Entendo que ninguém pode duvidar da importância das atividades da nossa Alfândega e de suas funções e poderes. Nos últimos tempos, a sua actividade tem assumido um papel importante em um papel ativo que provavelmente ele raramente teve, o que vale a pena destacar.
Esclarecido este ponto, é necessário analisar algumas ações que, a meu ver, ultrapassam o quadro regulamentar e o objetivo que a Alfândega tem a nível nacional, que, como sabemos, é o controlo das importações e exportações.

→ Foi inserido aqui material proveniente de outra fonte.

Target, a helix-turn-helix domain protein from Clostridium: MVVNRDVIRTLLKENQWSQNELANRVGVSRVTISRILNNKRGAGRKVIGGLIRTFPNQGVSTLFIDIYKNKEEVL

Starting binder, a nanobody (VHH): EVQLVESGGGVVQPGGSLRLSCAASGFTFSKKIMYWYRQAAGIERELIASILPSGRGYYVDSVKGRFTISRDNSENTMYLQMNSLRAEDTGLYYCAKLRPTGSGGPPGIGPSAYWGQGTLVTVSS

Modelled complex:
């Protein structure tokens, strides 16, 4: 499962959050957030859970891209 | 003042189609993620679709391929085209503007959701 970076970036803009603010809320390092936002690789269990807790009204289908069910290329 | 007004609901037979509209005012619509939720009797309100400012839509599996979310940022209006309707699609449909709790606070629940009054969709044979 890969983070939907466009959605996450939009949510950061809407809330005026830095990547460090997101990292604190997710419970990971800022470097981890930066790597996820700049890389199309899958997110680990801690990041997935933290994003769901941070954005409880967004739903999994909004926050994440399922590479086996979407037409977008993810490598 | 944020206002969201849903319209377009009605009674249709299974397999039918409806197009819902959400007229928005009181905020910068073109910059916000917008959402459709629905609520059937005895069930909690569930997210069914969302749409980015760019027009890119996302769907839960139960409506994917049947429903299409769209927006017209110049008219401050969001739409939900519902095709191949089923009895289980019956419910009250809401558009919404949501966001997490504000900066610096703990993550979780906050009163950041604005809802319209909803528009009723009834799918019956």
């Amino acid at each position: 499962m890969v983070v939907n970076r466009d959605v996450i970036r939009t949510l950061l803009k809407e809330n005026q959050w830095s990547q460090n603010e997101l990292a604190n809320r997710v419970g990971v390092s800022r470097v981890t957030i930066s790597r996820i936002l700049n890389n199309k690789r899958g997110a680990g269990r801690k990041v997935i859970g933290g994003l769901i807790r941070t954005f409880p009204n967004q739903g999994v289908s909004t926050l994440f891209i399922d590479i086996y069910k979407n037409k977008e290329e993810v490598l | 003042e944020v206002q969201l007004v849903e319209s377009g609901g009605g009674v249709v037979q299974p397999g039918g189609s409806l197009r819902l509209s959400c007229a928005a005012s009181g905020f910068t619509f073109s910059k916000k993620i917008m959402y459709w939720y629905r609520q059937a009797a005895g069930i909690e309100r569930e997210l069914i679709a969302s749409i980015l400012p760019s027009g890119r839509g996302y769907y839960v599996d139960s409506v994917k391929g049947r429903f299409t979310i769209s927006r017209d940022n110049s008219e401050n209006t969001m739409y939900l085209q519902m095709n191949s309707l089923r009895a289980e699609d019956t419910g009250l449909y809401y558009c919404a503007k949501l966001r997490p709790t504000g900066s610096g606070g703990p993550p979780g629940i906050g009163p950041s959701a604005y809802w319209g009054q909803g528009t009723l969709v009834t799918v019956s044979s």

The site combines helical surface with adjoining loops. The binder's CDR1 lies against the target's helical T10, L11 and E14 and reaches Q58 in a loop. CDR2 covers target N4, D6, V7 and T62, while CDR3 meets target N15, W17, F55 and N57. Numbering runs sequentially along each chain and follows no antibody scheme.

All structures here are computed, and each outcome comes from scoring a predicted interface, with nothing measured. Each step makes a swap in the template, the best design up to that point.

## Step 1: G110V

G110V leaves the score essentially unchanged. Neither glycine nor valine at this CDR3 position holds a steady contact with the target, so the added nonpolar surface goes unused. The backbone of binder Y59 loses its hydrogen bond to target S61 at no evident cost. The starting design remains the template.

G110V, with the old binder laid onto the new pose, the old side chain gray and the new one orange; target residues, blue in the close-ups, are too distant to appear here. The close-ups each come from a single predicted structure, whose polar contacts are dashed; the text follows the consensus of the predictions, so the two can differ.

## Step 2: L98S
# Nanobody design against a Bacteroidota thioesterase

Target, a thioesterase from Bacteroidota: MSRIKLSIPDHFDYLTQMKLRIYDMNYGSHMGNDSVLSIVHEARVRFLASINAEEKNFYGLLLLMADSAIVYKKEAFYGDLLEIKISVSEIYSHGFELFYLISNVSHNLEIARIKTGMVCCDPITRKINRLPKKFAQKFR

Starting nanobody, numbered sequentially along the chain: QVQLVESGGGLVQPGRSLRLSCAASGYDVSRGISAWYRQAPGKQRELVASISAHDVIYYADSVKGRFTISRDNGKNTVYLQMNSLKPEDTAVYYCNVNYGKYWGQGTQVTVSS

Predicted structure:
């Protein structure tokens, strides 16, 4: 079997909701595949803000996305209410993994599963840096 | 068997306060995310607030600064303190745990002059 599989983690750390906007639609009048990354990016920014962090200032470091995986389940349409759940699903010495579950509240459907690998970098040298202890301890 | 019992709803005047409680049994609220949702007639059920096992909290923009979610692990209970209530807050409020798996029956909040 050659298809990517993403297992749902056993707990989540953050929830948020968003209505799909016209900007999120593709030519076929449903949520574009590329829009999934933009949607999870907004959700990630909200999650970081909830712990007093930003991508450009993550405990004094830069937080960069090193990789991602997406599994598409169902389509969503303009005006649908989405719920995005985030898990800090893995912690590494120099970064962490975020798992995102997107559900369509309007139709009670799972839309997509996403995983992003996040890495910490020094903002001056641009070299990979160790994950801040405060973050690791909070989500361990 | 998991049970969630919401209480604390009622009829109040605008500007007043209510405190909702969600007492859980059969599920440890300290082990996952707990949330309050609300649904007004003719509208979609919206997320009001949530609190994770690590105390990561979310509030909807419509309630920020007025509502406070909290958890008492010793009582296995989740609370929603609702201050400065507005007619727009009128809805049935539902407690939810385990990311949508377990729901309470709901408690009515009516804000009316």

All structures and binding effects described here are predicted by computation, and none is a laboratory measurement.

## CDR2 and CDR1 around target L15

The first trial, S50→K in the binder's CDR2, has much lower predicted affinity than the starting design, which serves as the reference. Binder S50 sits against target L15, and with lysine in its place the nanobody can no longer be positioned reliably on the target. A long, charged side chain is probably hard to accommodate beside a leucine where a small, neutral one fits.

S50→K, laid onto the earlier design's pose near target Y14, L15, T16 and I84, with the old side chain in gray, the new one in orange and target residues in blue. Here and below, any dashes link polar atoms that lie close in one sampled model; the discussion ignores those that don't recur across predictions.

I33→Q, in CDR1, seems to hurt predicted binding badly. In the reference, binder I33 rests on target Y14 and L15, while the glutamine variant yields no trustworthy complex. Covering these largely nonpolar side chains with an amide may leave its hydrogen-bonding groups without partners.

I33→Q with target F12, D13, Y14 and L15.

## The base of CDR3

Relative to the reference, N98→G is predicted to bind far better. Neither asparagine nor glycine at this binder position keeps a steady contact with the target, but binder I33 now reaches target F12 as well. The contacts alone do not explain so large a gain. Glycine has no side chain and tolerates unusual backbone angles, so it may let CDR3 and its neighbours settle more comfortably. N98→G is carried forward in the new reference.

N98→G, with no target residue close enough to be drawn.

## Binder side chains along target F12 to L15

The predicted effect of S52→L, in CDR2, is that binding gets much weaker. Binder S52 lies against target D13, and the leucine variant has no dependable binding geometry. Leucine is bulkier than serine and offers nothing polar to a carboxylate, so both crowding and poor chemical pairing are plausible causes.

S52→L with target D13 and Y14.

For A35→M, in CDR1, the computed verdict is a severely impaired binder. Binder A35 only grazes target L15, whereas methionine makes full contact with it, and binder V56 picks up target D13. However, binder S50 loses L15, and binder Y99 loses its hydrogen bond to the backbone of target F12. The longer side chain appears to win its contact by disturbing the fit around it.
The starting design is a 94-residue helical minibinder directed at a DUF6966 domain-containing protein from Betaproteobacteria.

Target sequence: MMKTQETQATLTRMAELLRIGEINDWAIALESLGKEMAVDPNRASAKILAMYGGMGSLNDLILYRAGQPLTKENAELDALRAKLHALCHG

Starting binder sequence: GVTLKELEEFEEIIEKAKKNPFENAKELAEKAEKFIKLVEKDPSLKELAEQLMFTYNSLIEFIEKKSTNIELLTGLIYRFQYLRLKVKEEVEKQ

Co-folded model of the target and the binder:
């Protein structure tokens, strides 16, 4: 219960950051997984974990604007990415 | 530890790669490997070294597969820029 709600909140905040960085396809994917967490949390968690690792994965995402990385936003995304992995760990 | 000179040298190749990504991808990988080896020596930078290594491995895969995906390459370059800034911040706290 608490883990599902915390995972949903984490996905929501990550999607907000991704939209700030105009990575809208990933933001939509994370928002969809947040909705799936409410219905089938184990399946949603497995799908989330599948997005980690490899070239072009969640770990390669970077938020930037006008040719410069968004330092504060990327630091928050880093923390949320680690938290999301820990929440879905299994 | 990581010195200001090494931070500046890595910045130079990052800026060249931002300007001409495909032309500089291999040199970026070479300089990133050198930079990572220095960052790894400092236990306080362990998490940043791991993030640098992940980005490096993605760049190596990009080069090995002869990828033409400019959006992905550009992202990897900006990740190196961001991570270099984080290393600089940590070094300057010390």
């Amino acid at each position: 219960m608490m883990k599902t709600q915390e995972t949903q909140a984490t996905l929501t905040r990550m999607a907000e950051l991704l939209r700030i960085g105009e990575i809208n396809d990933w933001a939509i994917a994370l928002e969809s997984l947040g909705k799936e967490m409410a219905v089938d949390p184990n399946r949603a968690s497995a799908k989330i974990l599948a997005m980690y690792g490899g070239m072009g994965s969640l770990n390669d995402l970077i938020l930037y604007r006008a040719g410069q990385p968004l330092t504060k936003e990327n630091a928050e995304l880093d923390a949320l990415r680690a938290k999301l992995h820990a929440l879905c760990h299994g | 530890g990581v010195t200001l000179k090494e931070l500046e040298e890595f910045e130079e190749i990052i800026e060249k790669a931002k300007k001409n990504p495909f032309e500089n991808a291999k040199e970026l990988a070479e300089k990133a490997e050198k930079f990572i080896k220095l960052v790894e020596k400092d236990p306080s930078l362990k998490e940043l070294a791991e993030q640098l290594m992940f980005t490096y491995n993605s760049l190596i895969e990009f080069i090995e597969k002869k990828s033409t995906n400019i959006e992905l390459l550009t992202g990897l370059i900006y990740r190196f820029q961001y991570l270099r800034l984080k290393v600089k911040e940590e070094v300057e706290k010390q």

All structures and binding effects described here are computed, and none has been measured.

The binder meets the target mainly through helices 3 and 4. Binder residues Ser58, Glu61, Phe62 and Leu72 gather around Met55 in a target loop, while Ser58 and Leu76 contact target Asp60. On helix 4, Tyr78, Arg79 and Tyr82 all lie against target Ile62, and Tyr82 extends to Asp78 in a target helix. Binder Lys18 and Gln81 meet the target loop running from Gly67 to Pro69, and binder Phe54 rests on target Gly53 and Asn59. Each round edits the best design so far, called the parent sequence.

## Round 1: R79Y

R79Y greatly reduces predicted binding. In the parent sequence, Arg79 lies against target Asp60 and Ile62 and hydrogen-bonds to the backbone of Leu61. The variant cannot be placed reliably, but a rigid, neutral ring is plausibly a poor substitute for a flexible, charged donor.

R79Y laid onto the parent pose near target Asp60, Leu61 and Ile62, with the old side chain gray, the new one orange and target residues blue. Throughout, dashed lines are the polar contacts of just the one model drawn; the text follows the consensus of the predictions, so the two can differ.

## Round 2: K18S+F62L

Com isso em mente, alguns meios de comunicação publicaram recentemente uma operação de agentes da Alfândega no Mercado Central. Segundo informações veiculadas na mídia, os agentes aduaneiros buscavam, por meio dessa operação, “distorções de preços”. Obviamente, no contexto de medidas que visam conter a inflação e controlar a entrada de moeda estrangeira para importações. Sem entrar em terreno político, o que não é a intenção desta nota, basta concordar que qualquer medida política de governo (seja ela qual for) que tenha por objetivo alguma regulação que recaia sobre a população, setor ou atividade, deve, sem dúvida, conformar-se ao marco regulatório mais importante e hierarquicamente superior, como a Constituição Nacional.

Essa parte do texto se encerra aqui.